Liberty of Contract: Rediscovering a Lost Constitutional Right

The U.S. Supreme Court has no coherent ideas about—or real respect for—individual rights. It generally allows governments to do whatever they want, with limited exceptions for a handful of rights it has deemed “fundamental,” such as the right to free speech (in some areas) and the right to sexual privacy (in some respects). Other rights, such as the right to economic liberty, receive almost no protection at all.

Why so much protection for some rights and so little for others? Because the Court has arbitrarily said so.

Libertarians, of course, think differently about rights. Libertarians think that our rights exist independently of government, and that if government has any legitimate purpose at all, it is to protect those preexisting rights.

Libertarians also think that all our rights are really property rights. We each own ourselves, and from that follows a right to own private property that we acquire through voluntary exchanges with others. Other rights, such as the right to free speech, derive from our right to use our own property as we see fit. And the right to economic liberty—that is, to trade your property and your labor freely with others—is just as “fundamental” as any other right.

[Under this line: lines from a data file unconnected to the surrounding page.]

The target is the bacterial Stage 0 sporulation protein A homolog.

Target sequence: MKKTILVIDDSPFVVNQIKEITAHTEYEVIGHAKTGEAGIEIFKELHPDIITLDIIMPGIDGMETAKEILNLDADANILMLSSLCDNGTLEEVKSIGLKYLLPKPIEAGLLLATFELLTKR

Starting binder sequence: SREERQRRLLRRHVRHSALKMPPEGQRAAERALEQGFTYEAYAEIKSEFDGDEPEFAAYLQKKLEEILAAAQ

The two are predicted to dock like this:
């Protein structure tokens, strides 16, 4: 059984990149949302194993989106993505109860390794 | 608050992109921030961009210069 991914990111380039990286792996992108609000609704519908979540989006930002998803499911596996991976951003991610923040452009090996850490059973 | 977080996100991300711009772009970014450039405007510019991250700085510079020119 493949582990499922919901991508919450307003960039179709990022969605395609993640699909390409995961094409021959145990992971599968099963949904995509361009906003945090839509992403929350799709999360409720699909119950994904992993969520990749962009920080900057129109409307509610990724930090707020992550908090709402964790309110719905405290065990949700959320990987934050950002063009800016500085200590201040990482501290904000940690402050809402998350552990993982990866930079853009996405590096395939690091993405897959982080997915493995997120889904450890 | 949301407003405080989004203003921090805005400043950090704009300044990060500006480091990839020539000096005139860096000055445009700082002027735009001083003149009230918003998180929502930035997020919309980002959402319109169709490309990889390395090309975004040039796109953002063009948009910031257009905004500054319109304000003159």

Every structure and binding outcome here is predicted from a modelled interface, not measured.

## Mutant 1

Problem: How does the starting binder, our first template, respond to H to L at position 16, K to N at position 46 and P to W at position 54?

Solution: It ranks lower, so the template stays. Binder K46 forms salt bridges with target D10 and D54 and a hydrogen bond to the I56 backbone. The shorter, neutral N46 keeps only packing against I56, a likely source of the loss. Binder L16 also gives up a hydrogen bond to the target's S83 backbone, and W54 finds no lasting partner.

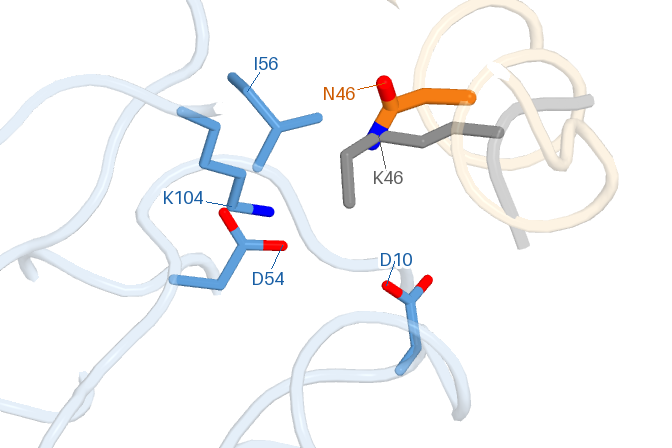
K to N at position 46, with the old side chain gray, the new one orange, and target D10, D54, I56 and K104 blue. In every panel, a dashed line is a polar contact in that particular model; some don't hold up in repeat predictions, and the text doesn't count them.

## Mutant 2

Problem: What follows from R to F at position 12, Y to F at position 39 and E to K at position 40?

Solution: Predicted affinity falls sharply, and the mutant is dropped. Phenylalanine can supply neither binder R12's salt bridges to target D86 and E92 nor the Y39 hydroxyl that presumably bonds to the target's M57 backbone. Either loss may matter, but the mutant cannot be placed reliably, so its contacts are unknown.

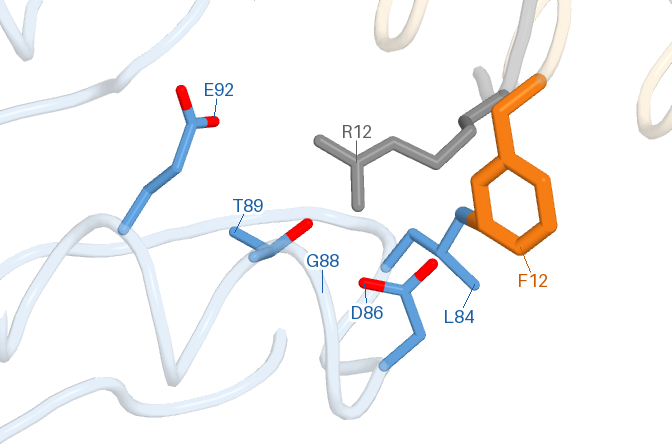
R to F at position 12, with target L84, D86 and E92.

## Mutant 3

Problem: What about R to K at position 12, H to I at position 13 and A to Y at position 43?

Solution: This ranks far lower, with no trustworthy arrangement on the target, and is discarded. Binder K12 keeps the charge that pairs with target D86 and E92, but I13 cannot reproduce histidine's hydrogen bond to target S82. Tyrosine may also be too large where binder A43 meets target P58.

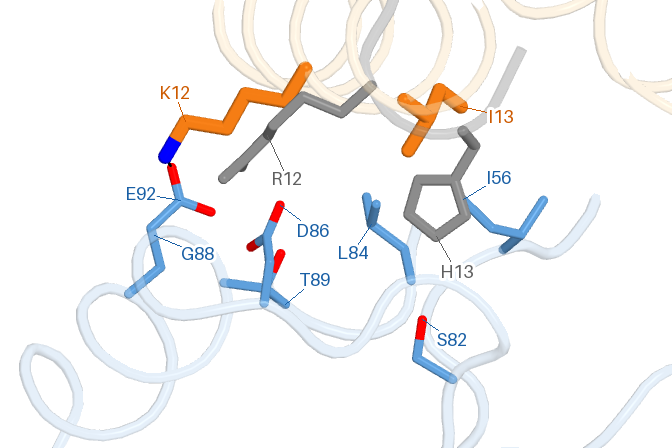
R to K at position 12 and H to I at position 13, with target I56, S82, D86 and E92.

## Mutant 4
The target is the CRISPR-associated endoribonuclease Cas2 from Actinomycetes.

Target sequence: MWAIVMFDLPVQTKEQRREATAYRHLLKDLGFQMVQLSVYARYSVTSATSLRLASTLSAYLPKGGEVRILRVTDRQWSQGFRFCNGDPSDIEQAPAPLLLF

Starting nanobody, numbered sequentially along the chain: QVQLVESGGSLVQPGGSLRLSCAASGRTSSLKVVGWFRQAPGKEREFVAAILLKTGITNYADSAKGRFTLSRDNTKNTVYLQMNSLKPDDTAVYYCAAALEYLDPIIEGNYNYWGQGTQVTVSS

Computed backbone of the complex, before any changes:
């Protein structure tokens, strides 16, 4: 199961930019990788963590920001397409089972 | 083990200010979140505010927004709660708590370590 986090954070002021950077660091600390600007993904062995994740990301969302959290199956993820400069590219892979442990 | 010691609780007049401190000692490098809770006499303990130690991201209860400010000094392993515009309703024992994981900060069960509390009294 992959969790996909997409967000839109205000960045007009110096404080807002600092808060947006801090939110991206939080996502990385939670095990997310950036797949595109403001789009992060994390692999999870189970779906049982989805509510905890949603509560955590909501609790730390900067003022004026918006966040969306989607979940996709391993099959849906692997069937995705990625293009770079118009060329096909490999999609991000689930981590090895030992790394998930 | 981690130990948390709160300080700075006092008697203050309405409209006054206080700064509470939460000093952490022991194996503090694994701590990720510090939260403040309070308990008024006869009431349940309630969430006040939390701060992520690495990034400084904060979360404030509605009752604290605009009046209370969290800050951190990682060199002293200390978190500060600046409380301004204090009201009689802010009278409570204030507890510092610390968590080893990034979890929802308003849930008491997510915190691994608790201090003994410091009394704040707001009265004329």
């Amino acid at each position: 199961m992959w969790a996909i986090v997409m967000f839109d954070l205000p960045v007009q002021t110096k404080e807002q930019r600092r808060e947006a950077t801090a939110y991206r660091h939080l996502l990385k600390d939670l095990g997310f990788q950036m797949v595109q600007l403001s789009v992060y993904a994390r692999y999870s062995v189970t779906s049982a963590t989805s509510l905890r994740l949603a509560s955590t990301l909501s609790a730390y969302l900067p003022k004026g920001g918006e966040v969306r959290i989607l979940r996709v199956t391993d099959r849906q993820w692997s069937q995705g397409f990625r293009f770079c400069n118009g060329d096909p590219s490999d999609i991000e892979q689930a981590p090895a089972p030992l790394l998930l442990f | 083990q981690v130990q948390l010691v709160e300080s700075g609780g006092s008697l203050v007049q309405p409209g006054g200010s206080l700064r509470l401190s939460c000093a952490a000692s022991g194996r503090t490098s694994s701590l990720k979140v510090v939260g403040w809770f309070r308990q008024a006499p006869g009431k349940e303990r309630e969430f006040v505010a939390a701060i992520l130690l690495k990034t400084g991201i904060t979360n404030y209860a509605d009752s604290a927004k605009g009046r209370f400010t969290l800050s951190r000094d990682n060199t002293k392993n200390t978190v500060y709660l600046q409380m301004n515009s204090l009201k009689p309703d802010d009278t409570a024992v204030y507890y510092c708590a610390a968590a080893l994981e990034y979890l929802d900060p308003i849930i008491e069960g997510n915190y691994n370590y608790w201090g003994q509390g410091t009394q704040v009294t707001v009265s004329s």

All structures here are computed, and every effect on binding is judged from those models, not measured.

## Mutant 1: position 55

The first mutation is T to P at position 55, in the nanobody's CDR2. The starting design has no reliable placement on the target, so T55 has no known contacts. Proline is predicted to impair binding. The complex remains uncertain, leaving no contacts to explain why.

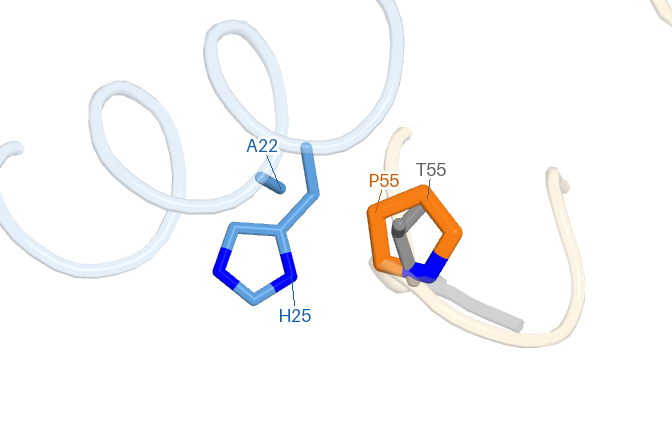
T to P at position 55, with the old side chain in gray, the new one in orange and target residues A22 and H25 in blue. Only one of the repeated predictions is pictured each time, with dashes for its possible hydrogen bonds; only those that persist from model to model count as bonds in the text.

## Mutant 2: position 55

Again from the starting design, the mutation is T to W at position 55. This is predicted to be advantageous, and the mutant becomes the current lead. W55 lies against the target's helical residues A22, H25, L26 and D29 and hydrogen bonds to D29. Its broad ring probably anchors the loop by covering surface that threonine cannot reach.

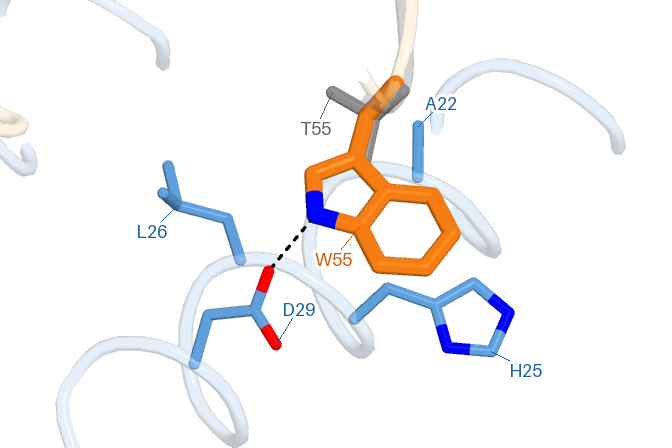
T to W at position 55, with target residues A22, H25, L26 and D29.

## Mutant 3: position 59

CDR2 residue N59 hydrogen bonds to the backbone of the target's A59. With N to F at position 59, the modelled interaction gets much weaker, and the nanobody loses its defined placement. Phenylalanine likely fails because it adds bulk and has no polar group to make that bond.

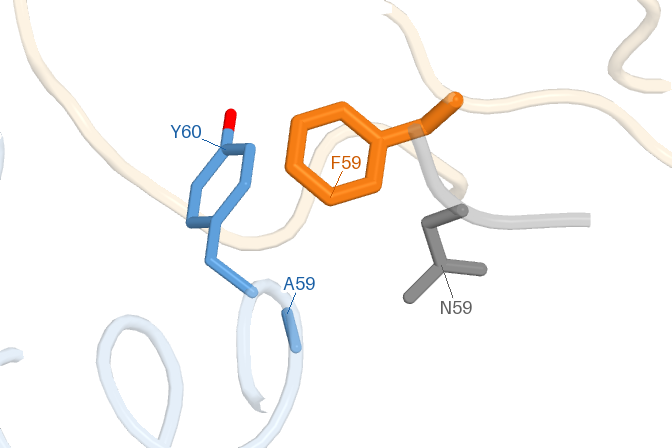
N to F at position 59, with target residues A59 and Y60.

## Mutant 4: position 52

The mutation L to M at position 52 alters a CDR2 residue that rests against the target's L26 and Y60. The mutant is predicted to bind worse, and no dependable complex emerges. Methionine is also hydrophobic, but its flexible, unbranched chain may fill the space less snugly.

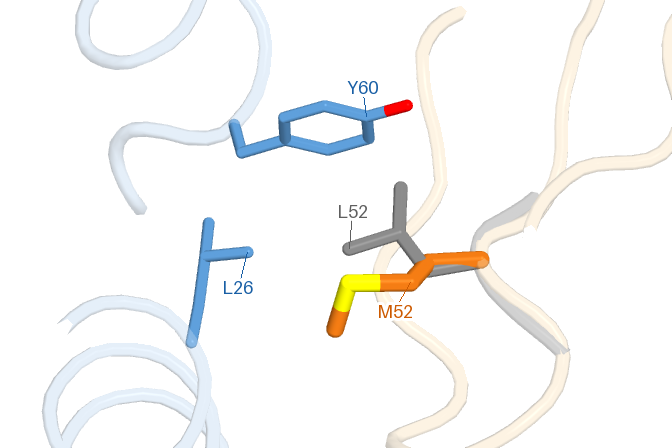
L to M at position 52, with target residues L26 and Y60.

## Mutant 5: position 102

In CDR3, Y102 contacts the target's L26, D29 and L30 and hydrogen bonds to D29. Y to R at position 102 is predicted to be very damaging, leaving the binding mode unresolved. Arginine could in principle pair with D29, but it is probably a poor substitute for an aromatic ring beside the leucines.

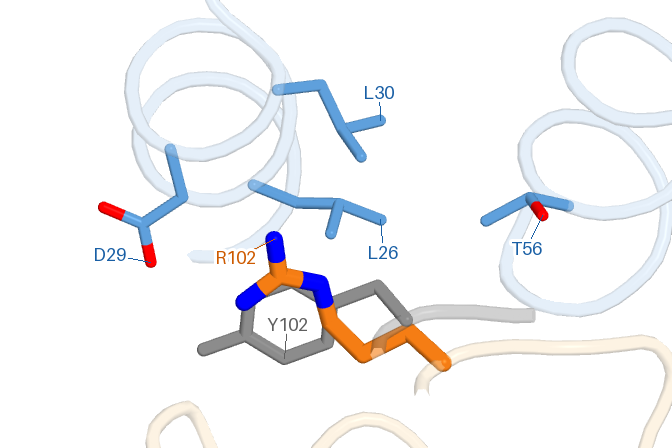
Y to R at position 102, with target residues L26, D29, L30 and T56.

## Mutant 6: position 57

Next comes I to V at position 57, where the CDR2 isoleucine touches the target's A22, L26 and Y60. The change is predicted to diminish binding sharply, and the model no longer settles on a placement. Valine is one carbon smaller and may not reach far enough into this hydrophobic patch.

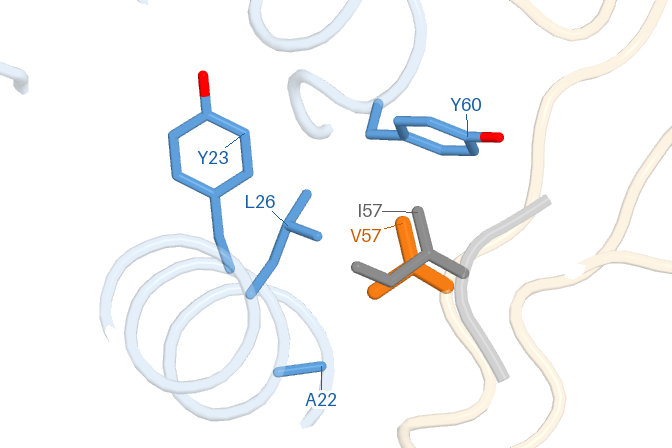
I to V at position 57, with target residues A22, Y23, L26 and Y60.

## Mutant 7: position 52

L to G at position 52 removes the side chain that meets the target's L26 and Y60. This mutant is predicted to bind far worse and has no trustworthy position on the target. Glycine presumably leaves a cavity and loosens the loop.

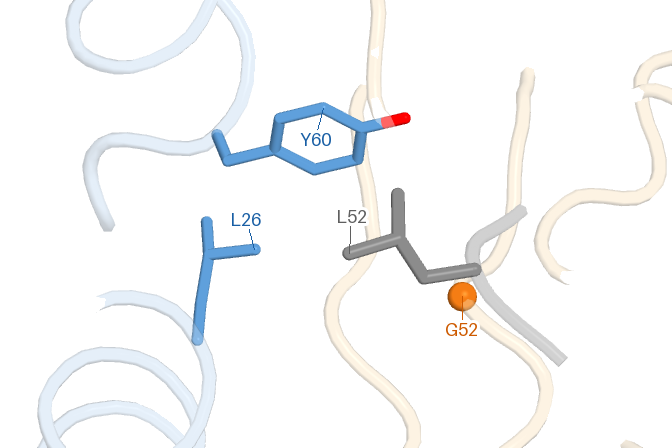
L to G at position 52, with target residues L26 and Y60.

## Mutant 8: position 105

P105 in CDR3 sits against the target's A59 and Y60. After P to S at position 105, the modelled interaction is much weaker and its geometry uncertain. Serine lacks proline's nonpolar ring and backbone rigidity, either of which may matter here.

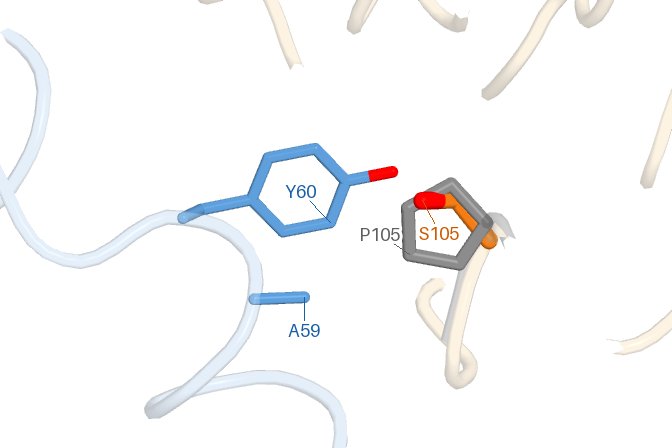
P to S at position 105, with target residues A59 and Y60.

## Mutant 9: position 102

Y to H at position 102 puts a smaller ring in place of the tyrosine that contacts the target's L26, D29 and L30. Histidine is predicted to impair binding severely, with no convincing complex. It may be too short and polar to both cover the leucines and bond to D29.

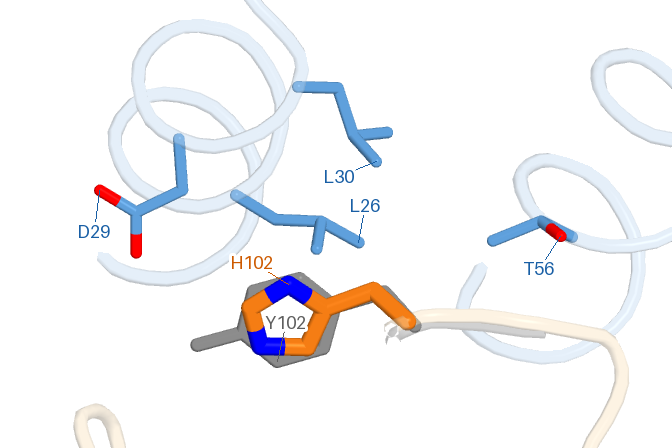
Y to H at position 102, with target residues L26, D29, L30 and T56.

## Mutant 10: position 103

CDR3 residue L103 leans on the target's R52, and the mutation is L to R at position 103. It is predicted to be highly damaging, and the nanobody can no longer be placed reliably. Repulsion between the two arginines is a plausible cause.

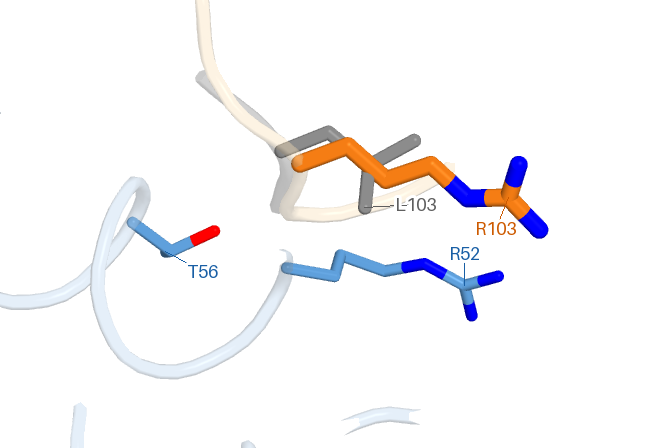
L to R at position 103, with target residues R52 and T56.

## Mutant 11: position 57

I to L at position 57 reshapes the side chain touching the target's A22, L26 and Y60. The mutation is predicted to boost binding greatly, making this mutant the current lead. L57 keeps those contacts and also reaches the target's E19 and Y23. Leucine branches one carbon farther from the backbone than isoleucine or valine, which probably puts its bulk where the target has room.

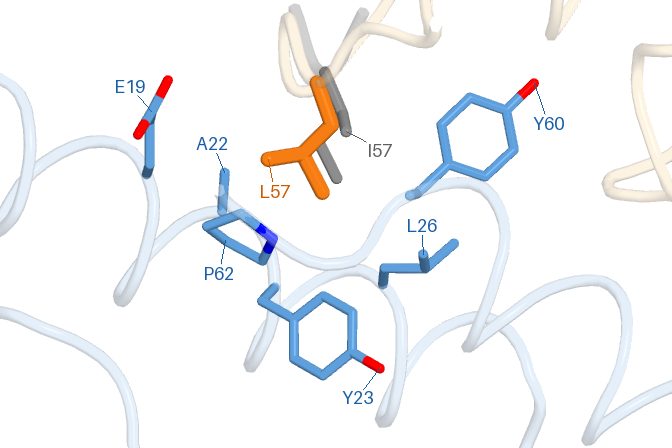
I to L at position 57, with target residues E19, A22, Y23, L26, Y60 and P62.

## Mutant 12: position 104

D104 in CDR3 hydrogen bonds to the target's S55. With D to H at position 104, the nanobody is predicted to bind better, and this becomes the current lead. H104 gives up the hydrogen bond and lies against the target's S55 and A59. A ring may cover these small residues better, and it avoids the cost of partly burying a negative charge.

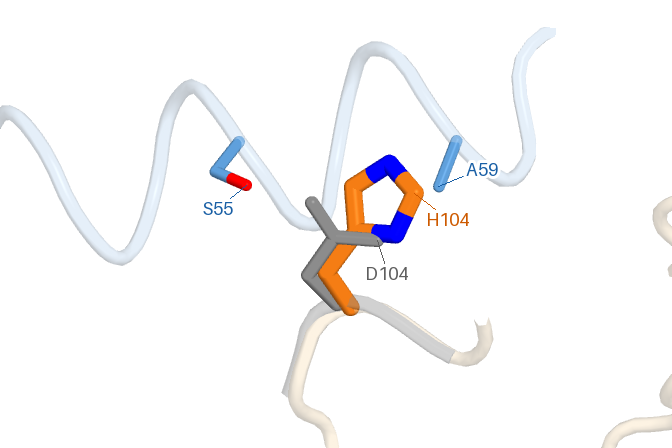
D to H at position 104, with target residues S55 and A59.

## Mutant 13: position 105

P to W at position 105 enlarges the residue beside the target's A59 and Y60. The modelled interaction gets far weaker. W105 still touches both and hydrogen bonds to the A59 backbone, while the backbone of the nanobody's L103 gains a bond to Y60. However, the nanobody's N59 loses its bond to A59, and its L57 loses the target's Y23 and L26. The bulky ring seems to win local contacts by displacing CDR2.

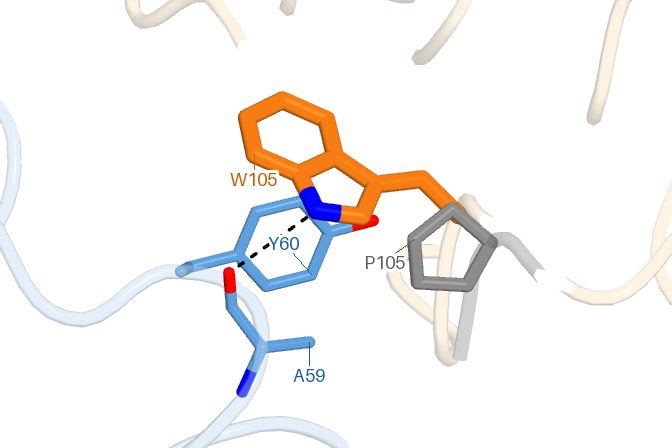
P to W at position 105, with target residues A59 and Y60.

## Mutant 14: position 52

In Liberty of Contract: Rediscovering a Lost Constitutional Right, law professor and historian David N. Mayer shows how Americans went from embracing the libertarian conception of rights reflected (imperfectly) in the Declaration of Independence to the statist conception of rights reflected in modern Supreme Court decisions.

At the center of Mayer’s discussion is Lochner v. New York, a 1905 case in which the Supreme Court struck down a New York law that limited the number of hours that bakers could work. In that decision the Court held that the Fourteenth Amendment’s “due process” clause protects the liberty of contract. Because the New York law violated that right by denying bakers the right to contract to work more hours than the law allowed, it was unconstitutional.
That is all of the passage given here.